§ EXERCISE AIM
Could you write out exactly the lines from the one that contains "Heavy R57Y is shown" through the last line of the listing below, both included and nothing more?
◇ ◇ ◇ ◇ ◇ ◇ ◇
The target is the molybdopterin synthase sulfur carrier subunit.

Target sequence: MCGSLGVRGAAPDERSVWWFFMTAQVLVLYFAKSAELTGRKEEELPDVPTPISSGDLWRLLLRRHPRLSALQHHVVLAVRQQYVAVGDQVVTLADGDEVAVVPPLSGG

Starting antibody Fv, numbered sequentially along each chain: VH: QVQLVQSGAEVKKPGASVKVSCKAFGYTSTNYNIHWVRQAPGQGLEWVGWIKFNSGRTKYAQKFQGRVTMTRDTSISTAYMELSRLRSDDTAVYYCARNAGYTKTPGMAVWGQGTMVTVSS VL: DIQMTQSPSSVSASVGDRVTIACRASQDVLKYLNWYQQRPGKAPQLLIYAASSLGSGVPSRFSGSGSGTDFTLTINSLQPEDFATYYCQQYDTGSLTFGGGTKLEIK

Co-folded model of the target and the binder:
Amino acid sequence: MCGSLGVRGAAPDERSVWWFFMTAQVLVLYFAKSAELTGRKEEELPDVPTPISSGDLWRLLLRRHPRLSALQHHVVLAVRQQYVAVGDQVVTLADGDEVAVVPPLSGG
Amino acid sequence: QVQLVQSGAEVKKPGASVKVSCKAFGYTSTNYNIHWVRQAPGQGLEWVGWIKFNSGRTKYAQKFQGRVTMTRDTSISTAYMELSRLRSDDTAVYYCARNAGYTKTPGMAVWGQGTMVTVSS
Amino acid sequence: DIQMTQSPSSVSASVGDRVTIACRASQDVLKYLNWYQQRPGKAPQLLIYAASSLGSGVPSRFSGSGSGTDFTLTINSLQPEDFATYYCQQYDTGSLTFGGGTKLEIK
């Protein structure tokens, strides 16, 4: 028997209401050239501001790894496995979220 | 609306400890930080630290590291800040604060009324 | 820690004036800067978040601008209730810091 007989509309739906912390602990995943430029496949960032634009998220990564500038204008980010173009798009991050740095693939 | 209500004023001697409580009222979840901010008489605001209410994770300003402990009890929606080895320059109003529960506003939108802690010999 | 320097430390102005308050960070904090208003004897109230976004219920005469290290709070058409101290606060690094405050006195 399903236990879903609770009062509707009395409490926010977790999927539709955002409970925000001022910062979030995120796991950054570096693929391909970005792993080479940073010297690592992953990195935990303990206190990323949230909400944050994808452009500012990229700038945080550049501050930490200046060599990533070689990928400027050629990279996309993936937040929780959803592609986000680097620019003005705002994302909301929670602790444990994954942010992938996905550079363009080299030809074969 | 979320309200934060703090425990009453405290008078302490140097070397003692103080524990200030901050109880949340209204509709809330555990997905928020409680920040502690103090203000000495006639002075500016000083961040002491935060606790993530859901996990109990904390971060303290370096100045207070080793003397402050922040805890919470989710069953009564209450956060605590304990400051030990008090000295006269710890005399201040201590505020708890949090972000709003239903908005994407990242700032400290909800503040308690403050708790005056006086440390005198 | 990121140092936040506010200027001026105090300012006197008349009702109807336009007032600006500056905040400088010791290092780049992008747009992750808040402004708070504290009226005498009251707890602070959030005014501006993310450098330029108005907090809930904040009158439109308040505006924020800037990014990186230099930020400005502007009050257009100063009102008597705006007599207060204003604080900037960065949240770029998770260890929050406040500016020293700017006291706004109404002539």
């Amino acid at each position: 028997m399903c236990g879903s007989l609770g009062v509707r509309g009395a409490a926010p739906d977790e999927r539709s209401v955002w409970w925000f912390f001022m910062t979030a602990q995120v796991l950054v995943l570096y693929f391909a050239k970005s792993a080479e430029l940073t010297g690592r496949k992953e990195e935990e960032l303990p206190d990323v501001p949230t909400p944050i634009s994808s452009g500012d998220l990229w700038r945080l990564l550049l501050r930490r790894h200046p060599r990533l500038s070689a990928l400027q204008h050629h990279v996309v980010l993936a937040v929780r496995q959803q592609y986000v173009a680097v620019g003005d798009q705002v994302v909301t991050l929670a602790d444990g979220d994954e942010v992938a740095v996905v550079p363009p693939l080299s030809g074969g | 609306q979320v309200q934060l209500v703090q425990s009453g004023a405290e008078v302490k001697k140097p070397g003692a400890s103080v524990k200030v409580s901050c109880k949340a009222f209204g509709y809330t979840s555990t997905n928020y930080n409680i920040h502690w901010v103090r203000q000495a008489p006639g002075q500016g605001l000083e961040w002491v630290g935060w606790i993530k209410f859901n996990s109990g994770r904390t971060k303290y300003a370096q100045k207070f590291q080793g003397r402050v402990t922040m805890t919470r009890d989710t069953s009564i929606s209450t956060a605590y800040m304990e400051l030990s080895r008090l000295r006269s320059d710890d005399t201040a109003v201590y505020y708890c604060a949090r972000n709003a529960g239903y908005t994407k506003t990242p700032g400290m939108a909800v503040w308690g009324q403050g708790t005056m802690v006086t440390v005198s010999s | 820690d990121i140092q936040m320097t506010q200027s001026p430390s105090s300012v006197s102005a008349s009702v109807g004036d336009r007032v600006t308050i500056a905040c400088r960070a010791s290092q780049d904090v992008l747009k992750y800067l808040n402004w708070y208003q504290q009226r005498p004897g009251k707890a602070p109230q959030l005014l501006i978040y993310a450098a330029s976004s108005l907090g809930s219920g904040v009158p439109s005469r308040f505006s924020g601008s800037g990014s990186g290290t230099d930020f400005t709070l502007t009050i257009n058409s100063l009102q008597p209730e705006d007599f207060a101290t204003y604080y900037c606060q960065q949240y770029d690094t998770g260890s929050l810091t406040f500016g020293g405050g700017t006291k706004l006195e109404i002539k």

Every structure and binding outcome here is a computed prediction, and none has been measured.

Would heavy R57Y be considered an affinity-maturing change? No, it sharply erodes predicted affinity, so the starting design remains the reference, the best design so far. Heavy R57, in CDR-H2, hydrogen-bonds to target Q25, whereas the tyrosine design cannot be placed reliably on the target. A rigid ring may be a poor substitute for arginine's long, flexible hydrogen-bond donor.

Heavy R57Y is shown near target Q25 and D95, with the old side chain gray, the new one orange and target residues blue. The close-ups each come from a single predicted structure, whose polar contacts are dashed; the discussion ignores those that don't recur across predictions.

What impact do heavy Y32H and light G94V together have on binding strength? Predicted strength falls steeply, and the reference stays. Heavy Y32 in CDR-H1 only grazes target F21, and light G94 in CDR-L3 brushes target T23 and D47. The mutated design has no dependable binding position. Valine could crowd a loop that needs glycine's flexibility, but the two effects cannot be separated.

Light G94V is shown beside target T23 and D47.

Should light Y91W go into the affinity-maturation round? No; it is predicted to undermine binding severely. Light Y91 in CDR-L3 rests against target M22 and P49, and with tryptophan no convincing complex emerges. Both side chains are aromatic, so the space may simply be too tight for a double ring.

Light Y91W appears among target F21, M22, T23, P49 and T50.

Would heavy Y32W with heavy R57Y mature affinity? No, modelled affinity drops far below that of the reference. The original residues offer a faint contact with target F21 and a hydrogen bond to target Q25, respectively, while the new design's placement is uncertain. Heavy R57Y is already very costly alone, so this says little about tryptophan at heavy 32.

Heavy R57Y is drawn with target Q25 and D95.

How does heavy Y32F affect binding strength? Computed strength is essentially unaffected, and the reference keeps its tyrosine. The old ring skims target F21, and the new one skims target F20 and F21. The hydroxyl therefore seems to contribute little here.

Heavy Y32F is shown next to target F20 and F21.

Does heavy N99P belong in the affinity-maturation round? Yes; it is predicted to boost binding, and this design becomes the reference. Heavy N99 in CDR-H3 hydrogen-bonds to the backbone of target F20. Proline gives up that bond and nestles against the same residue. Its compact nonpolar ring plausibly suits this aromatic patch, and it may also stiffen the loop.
◇ ◇ ◇ ◇ ◇ ◇ ◇
§ ANSWER BELOW
Heavy R57Y is shown near target Q25 and D95, with the old side chain gray, the new one orange and target residues blue. The close-ups each come from a single predicted structure, whose polar contacts are dashed; the discussion ignores those that don't recur across predictions.

What impact do heavy Y32H and light G94V together have on binding strength? Predicted strength falls steeply, and the reference stays. Heavy Y32 in CDR-H1 only grazes target F21, and light G94 in CDR-L3 brushes target T23 and D47. The mutated design has no dependable binding position. Valine could crowd a loop that needs glycine's flexibility, but the two effects cannot be separated.

Light G94V is shown beside target T23 and D47.

Should light Y91W go into the affinity-maturation round? No; it is predicted to undermine binding severely. Light Y91 in CDR-L3 rests against target M22 and P49, and with tryptophan no convincing complex emerges. Both side chains are aromatic, so the space may simply be too tight for a double ring.

Light Y91W appears among target F21, M22, T23, P49 and T50.

Would heavy Y32W with heavy R57Y mature affinity? No, modelled affinity drops far below that of the reference. The original residues offer a faint contact with target F21 and a hydrogen bond to target Q25, respectively, while the new design's placement is uncertain. Heavy R57Y is already very costly alone, so this says little about tryptophan at heavy 32.

Heavy R57Y is drawn with target Q25 and D95.

How does heavy Y32F affect binding strength? Computed strength is essentially unaffected, and the reference keeps its tyrosine. The old ring skims target F21, and the new one skims target F20 and F21. The hydroxyl therefore seems to contribute little here.

Heavy Y32F is shown next to target F20 and F21.

Does heavy N99P belong in the affinity-maturation round? Yes; it is predicted to boost binding, and this design becomes the reference. Heavy N99 in CDR-H3 hydrogen-bonds to the backbone of target F20. Proline gives up that bond and nestles against the same residue. Its compact nonpolar ring plausibly suits this aromatic patch, and it may also stiffen the loop.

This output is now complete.